Watch: Reverse Prompting: Reconstructing Prompts from AI-Generated Text

A fine-tuned Gemma 3 270M model reconstructs the most likely prompts from AI-generated responses using synthetic data and contrastive search configurations.

Transcript

Large language models usually take a prompt and write a response. But what if we flipped that process? What if we gave a model an AI-generated response, and asked it to reconstruct the question that most likely created it?

To do this, developers fine-tuned a tiny version of Google's Gemma 3 model, which has just two hundred and seventy million parameters. First, they used a larger model to generate one hundred thousand prompt and response pairs for training. During fine-tuning, they masked out the response text, forcing the model to focus purely on predicting the prompt. The entire training process took just over four hours on a single consumer graphics card.

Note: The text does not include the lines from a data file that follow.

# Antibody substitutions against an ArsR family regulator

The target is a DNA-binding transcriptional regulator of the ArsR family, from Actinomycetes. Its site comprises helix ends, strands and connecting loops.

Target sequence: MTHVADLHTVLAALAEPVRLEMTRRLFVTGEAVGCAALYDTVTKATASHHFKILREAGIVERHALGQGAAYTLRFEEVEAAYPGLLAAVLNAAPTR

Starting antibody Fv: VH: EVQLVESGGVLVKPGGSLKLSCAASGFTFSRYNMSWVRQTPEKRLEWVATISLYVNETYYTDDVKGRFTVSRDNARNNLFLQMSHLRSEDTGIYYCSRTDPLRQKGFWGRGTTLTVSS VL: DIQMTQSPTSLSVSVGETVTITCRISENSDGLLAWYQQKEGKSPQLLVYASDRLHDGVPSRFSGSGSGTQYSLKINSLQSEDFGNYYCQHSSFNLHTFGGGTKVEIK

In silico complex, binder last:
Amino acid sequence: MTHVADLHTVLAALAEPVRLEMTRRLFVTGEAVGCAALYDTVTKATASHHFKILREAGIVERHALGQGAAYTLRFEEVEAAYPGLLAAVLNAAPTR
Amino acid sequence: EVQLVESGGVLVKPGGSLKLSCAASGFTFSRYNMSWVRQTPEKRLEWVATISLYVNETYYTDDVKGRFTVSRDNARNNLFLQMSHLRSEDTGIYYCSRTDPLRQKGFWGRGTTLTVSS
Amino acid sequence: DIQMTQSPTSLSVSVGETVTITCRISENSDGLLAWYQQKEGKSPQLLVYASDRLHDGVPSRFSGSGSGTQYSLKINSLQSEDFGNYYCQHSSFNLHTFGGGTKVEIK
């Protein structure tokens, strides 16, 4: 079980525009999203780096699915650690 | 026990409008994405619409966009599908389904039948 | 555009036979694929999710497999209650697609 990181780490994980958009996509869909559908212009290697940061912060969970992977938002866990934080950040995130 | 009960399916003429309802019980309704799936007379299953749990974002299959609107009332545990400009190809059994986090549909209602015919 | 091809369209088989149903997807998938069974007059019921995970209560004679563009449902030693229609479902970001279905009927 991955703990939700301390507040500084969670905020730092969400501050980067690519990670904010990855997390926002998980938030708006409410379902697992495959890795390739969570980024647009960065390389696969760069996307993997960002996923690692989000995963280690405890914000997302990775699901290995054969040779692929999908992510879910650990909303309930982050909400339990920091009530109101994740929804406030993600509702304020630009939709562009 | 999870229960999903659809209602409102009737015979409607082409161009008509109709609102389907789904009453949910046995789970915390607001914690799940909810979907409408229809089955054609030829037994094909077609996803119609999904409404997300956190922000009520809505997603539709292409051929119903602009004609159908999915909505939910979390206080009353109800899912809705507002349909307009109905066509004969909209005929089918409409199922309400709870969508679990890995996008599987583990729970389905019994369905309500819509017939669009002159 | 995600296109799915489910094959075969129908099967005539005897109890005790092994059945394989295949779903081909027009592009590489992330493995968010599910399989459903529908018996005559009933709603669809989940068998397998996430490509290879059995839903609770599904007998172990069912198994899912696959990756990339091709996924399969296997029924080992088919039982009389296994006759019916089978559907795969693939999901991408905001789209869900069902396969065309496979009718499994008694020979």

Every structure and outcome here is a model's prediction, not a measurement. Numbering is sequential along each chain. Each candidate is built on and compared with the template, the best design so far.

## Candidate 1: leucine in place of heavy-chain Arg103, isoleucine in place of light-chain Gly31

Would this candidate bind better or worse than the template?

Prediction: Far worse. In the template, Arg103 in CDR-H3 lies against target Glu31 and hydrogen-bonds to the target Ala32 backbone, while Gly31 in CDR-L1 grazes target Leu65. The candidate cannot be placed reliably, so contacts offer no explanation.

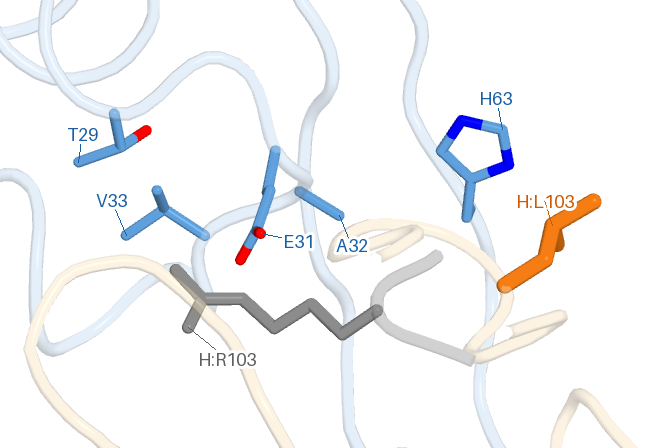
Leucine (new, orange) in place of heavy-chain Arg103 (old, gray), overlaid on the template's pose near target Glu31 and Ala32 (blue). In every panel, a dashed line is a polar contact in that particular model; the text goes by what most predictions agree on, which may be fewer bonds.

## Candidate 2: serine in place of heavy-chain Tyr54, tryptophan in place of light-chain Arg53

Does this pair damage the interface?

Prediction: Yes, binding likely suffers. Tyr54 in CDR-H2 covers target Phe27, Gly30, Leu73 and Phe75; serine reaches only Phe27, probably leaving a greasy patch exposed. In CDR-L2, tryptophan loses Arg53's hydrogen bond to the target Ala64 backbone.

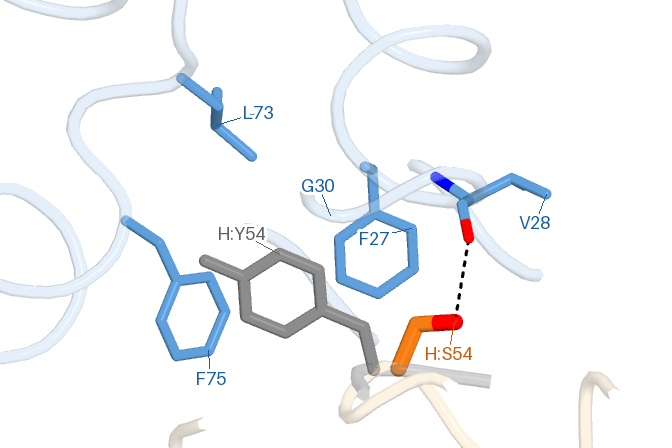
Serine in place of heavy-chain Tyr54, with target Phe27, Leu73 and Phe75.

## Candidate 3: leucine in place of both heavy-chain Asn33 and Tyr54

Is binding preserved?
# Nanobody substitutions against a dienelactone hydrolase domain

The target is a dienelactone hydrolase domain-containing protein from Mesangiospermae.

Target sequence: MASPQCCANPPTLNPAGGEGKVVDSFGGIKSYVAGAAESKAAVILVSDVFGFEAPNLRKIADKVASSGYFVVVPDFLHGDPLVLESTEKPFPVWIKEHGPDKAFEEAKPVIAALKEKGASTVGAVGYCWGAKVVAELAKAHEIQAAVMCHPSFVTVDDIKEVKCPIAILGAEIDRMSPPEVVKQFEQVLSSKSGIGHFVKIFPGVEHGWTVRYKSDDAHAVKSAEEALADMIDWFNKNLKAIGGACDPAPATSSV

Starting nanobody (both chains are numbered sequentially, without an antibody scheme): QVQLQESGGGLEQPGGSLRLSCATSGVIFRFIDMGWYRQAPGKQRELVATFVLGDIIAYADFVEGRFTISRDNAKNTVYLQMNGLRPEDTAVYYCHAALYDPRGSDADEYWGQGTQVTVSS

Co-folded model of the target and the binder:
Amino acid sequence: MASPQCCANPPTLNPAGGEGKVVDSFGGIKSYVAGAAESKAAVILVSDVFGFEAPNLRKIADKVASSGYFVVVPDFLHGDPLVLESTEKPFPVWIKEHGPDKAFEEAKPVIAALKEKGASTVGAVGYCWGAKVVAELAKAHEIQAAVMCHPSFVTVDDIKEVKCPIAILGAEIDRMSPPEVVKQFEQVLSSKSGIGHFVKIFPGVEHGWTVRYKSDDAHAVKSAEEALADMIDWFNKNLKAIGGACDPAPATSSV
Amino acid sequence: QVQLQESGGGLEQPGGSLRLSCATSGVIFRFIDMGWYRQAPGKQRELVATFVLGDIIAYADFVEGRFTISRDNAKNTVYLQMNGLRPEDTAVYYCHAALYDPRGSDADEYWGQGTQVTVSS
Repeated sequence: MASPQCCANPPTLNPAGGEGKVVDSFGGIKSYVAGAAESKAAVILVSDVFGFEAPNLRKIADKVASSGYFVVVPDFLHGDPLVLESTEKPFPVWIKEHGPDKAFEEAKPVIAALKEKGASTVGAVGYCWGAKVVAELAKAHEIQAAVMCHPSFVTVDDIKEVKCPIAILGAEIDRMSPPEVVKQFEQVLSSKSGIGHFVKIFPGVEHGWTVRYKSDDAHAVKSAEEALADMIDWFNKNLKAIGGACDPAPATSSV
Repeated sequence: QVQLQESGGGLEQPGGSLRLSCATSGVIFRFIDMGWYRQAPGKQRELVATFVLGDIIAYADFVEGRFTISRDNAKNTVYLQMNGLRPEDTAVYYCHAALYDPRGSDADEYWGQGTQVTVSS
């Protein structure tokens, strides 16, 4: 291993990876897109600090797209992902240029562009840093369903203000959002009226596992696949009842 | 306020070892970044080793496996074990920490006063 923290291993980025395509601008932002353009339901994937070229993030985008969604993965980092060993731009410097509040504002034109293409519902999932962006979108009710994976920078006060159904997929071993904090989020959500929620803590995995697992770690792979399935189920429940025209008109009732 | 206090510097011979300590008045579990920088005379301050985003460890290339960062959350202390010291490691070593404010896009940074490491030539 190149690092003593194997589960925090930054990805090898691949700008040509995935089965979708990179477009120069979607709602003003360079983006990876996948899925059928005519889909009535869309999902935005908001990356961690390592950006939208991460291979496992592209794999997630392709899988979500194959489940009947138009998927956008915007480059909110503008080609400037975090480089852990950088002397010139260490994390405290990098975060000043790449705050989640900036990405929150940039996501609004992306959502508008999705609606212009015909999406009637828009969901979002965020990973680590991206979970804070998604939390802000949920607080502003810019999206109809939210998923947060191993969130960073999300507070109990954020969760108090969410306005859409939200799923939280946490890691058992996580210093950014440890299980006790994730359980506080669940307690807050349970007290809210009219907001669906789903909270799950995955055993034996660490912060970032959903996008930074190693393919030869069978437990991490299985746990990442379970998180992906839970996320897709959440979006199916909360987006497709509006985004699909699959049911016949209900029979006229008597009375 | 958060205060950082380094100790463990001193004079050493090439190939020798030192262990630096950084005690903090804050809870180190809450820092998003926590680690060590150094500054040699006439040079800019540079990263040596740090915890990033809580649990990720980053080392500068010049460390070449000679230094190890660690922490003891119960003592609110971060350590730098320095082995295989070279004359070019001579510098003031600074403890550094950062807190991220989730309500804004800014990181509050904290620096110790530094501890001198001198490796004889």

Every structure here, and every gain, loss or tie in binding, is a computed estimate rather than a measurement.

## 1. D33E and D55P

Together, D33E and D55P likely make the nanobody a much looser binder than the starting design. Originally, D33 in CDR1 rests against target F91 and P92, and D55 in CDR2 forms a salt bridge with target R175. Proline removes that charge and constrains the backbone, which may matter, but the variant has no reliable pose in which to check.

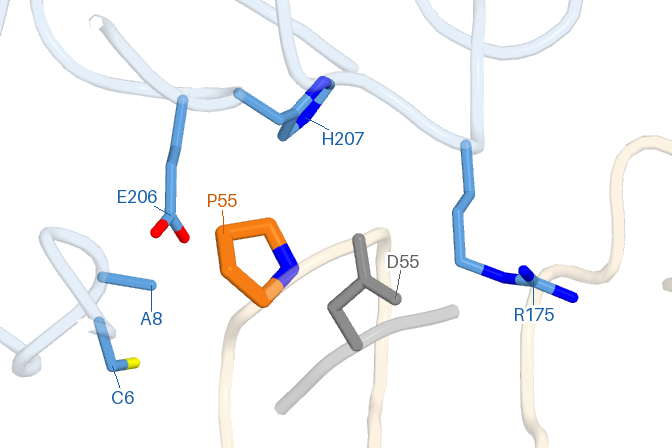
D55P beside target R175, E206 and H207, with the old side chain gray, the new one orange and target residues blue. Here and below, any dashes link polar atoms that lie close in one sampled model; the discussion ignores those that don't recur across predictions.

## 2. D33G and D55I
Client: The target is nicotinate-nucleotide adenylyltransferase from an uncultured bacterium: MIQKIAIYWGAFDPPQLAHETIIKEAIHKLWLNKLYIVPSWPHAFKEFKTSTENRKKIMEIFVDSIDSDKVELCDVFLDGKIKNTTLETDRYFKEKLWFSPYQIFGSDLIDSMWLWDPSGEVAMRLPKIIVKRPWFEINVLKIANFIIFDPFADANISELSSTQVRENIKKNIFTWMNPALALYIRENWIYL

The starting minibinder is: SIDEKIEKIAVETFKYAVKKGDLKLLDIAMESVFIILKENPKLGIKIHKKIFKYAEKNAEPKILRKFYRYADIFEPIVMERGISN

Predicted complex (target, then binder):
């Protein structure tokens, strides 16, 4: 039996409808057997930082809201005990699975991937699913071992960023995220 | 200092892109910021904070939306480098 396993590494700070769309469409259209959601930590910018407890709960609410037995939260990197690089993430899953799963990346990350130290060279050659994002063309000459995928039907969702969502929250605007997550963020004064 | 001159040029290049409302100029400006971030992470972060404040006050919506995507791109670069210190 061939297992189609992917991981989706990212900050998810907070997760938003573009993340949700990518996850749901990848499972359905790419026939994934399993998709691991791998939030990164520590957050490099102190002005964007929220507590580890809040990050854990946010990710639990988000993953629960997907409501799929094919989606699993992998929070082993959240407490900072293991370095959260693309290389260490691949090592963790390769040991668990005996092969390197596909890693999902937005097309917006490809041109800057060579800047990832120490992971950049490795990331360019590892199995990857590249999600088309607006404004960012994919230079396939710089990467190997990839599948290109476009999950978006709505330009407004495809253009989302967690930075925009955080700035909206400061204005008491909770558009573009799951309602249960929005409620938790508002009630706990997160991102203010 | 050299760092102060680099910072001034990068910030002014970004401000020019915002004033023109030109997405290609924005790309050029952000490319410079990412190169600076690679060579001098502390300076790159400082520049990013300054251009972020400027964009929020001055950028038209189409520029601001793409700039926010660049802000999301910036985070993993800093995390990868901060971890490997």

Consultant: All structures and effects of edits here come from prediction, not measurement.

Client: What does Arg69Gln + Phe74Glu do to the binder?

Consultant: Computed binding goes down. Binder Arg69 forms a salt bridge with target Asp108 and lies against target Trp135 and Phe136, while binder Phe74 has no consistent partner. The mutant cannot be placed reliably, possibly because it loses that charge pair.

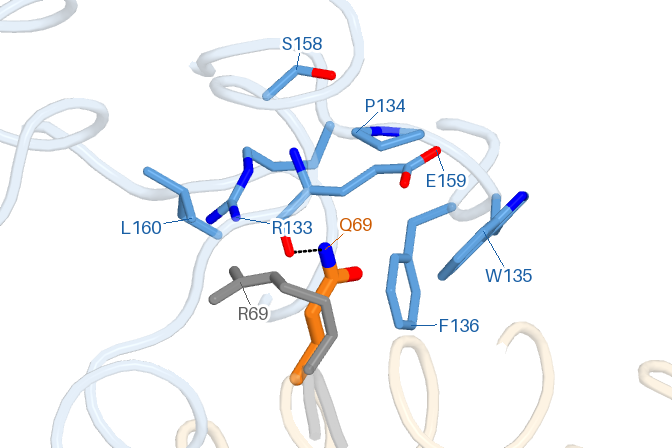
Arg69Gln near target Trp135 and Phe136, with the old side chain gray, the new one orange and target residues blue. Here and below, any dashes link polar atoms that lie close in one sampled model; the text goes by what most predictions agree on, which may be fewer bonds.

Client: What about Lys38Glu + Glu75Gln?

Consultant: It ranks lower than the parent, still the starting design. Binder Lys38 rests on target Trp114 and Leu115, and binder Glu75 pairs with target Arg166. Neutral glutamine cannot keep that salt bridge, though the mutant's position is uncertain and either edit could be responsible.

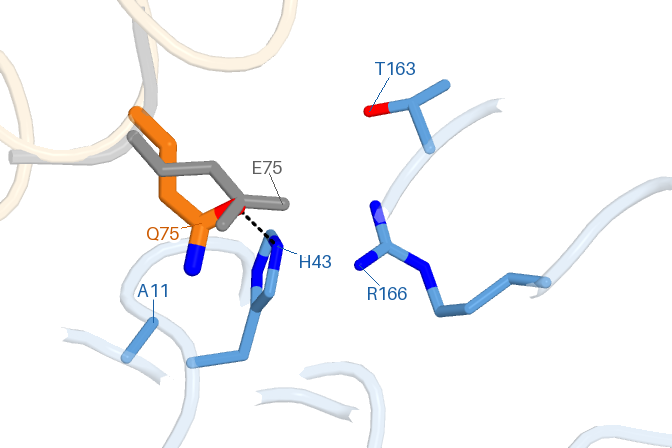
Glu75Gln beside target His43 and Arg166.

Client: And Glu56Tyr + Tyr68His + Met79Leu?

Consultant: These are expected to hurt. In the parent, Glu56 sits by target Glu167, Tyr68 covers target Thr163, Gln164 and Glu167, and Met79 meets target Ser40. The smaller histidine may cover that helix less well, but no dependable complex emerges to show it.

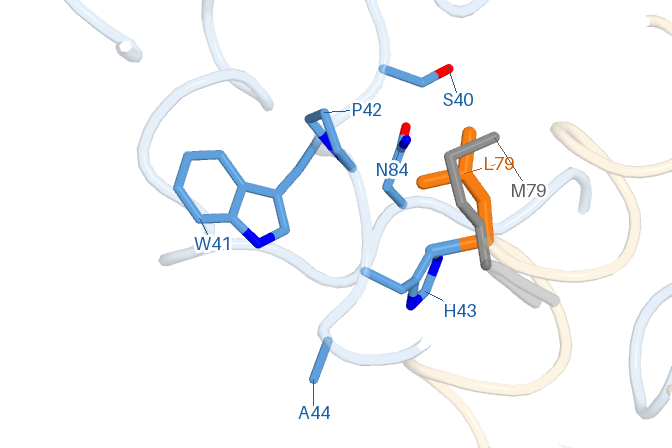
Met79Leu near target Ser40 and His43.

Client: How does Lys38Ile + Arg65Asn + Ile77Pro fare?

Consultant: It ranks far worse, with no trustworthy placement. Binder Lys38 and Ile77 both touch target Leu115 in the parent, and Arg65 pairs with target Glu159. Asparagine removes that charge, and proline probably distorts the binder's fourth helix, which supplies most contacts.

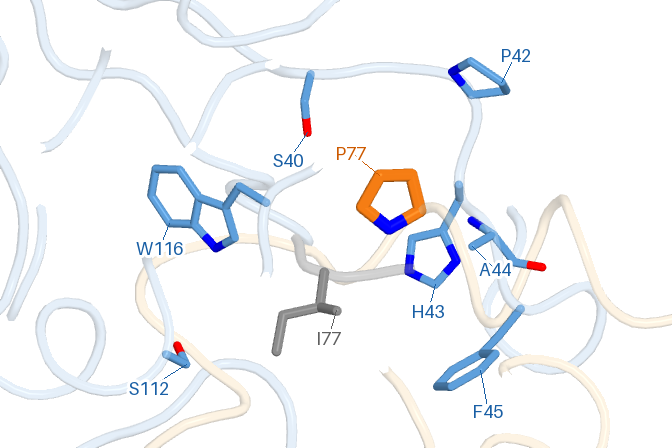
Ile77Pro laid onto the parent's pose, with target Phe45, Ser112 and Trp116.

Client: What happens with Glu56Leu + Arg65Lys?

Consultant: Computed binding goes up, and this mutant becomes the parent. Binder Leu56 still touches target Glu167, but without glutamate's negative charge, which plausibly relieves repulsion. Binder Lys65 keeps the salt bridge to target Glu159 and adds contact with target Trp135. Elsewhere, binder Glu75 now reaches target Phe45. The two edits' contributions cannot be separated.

To generate candidate prompts from a given text, the system sweeps through twenty-four search configurations. This produces a diverse set of questions, which are then ranked by how confident the model is in each answer.

The results show that even tiny models can learn complex, reversed mappings. It also proves that synthetic training data generalizes incredibly well, meaning this small model can successfully reverse-engineer responses from other artificial intelligence systems. It is a highly practical approach for refining prompt engineering, analyzing web content, and verifying data quality.